§ **DATA TO EXAMINE**
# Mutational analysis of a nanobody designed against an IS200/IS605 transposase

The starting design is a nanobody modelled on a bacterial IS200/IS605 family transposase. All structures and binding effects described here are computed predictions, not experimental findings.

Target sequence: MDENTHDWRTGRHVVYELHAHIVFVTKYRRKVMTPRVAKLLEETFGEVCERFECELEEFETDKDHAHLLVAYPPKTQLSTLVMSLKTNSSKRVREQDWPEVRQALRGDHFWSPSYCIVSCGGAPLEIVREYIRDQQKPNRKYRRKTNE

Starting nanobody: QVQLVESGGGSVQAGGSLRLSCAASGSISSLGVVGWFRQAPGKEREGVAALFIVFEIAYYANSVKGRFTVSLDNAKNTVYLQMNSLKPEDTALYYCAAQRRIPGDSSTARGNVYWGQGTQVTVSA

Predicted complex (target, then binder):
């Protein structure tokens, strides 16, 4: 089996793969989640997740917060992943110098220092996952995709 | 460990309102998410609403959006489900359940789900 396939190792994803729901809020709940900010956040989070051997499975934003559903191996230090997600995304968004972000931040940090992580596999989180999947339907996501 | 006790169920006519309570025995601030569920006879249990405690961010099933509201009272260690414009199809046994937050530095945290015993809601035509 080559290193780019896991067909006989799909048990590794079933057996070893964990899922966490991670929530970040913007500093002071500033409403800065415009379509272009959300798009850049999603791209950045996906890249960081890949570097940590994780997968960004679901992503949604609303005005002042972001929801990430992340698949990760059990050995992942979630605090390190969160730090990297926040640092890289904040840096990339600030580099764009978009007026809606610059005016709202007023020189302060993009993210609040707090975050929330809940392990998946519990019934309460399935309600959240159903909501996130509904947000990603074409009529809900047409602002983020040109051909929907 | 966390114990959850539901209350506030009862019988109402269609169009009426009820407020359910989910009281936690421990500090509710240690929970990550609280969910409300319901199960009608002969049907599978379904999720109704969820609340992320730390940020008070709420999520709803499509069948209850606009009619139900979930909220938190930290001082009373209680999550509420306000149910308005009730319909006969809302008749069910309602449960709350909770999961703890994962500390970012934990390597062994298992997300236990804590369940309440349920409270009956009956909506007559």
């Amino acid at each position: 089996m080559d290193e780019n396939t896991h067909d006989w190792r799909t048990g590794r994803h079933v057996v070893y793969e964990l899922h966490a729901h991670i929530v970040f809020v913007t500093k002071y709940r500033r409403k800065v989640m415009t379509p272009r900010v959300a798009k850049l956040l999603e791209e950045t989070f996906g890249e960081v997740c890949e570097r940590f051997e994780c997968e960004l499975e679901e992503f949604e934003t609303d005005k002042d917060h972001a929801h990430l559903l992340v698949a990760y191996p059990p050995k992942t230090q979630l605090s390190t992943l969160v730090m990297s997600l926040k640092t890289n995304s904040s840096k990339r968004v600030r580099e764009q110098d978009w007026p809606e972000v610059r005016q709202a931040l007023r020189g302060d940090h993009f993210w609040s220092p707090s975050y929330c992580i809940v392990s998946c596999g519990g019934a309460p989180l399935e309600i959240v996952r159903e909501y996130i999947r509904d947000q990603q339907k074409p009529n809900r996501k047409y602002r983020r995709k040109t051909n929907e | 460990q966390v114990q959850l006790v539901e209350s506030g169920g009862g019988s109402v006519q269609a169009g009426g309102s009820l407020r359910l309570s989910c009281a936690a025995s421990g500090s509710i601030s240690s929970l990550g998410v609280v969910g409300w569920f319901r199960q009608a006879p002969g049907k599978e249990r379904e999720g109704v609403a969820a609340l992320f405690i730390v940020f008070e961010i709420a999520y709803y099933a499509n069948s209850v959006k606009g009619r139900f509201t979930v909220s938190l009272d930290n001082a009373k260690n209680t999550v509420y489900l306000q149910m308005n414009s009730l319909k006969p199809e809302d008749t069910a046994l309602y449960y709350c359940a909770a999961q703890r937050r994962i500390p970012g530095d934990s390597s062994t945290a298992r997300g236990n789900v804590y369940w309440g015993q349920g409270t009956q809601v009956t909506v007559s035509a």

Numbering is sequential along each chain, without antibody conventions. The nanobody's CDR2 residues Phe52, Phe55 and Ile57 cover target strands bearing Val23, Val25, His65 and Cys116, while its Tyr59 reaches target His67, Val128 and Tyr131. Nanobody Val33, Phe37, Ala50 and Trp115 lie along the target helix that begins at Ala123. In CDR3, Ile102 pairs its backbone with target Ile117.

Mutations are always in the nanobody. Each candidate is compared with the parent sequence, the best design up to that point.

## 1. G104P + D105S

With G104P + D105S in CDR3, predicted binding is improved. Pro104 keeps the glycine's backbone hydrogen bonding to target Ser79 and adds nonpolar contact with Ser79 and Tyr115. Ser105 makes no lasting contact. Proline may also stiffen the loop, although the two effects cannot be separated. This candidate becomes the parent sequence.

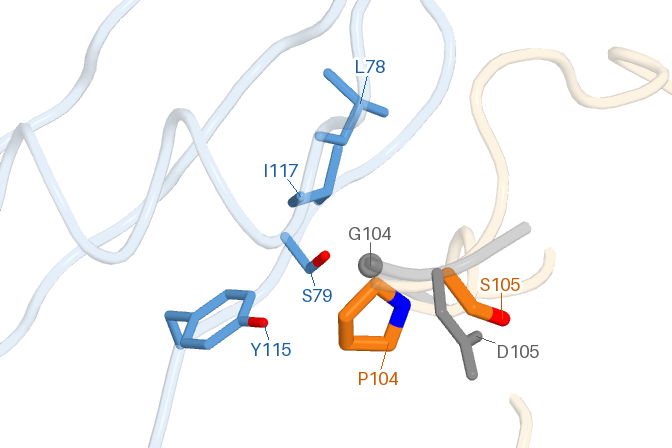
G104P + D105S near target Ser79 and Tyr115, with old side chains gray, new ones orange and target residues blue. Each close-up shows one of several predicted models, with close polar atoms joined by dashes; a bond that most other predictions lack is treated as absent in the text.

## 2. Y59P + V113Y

§ **YOUR INSTRUCTIONS**
Repeat the listing in full and exactly. Leave any pictures out.

§ **ANSWER TO THIS PROBLEM**
# Mutational analysis of a nanobody designed against an IS200/IS605 transposase

The starting design is a nanobody modelled on a bacterial IS200/IS605 family transposase. All structures and binding effects described here are computed predictions, not experimental findings.

Target sequence: MDENTHDWRTGRHVVYELHAHIVFVTKYRRKVMTPRVAKLLEETFGEVCERFECELEEFETDKDHAHLLVAYPPKTQLSTLVMSLKTNSSKRVREQDWPEVRQALRGDHFWSPSYCIVSCGGAPLEIVREYIRDQQKPNRKYRRKTNE

Starting nanobody: QVQLVESGGGSVQAGGSLRLSCAASGSISSLGVVGWFRQAPGKEREGVAALFIVFEIAYYANSVKGRFTVSLDNAKNTVYLQMNSLKPEDTALYYCAAQRRIPGDSSTARGNVYWGQGTQVTVSA

Predicted complex (target, then binder):
């Protein structure tokens, strides 16, 4: 089996793969989640997740917060992943110098220092996952995709 | 460990309102998410609403959006489900359940789900 396939190792994803729901809020709940900010956040989070051997499975934003559903191996230090997600995304968004972000931040940090992580596999989180999947339907996501 | 006790169920006519309570025995601030569920006879249990405690961010099933509201009272260690414009199809046994937050530095945290015993809601035509 080559290193780019896991067909006989799909048990590794079933057996070893964990899922966490991670929530970040913007500093002071500033409403800065415009379509272009959300798009850049999603791209950045996906890249960081890949570097940590994780997968960004679901992503949604609303005005002042972001929801990430992340698949990760059990050995992942979630605090390190969160730090990297926040640092890289904040840096990339600030580099764009978009007026809606610059005016709202007023020189302060993009993210609040707090975050929330809940392990998946519990019934309460399935309600959240159903909501996130509904947000990603074409009529809900047409602002983020040109051909929907 | 966390114990959850539901209350506030009862019988109402269609169009009426009820407020359910989910009281936690421990500090509710240690929970990550609280969910409300319901199960009608002969049907599978379904999720109704969820609340992320730390940020008070709420999520709803499509069948209850606009009619139900979930909220938190930290001082009373209680999550509420306000149910308005009730319909006969809302008749069910309602449960709350909770999961703890994962500390970012934990390597062994298992997300236990804590369940309440349920409270009956009956909506007559």
């Amino acid at each position: 089996m080559d290193e780019n396939t896991h067909d006989w190792r799909t048990g590794r994803h079933v057996v070893y793969e964990l899922h966490a729901h991670i929530v970040f809020v913007t500093k002071y709940r500033r409403k800065v989640m415009t379509p272009r900010v959300a798009k850049l956040l999603e791209e950045t989070f996906g890249e960081v997740c890949e570097r940590f051997e994780c997968e960004l499975e679901e992503f949604e934003t609303d005005k002042d917060h972001a929801h990430l559903l992340v698949a990760y191996p059990p050995k992942t230090q979630l605090s390190t992943l969160v730090m990297s997600l926040k640092t890289n995304s904040s840096k990339r968004v600030r580099e764009q110098d978009w007026p809606e972000v610059r005016q709202a931040l007023r020189g302060d940090h993009f993210w609040s220092p707090s975050y929330c992580i809940v392990s998946c596999g519990g019934a309460p989180l399935e309600i959240v996952r159903e909501y996130i999947r509904d947000q990603q339907k074409p009529n809900r996501k047409y602002r983020r995709k040109t051909n929907e | 460990q966390v114990q959850l006790v539901e209350s506030g169920g009862g019988s109402v006519q269609a169009g009426g309102s009820l407020r359910l309570s989910c009281a936690a025995s421990g500090s509710i601030s240690s929970l990550g998410v609280v969910g409300w569920f319901r199960q009608a006879p002969g049907k599978e249990r379904e999720g109704v609403a969820a609340l992320f405690i730390v940020f008070e961010i709420a999520y709803y099933a499509n069948s209850v959006k606009g009619r139900f509201t979930v909220s938190l009272d930290n001082a009373k260690n209680t999550v509420y489900l306000q149910m308005n414009s009730l319909k006969p199809e809302d008749t069910a046994l309602y449960y709350c359940a909770a999961q703890r937050r994962i500390p970012g530095d934990s390597s062994t945290a298992r997300g236990n789900v804590y369940w309440g015993q349920g409270t009956q809601v009956t909506v007559s035509a």

Numbering is sequential along each chain, without antibody conventions. The nanobody's CDR2 residues Phe52, Phe55 and Ile57 cover target strands bearing Val23, Val25, His65 and Cys116, while its Tyr59 reaches target His67, Val128 and Tyr131. Nanobody Val33, Phe37, Ala50 and Trp115 lie along the target helix that begins at Ala123. In CDR3, Ile102 pairs its backbone with target Ile117.

Mutations are always in the nanobody. Each candidate is compared with the parent sequence, the best design up to that point.

## 1. G104P + D105S

With G104P + D105S in CDR3, predicted binding is improved. Pro104 keeps the glycine's backbone hydrogen bonding to target Ser79 and adds nonpolar contact with Ser79 and Tyr115. Ser105 makes no lasting contact. Proline may also stiffen the loop, although the two effects cannot be separated. This candidate becomes the parent sequence.

G104P + D105S near target Ser79 and Tyr115, with old side chains gray, new ones orange and target residues blue. Each close-up shows one of several predicted models, with close polar atoms joined by dashes; a bond that most other predictions lack is treated as absent in the text.

## 2. Y59P + V113Y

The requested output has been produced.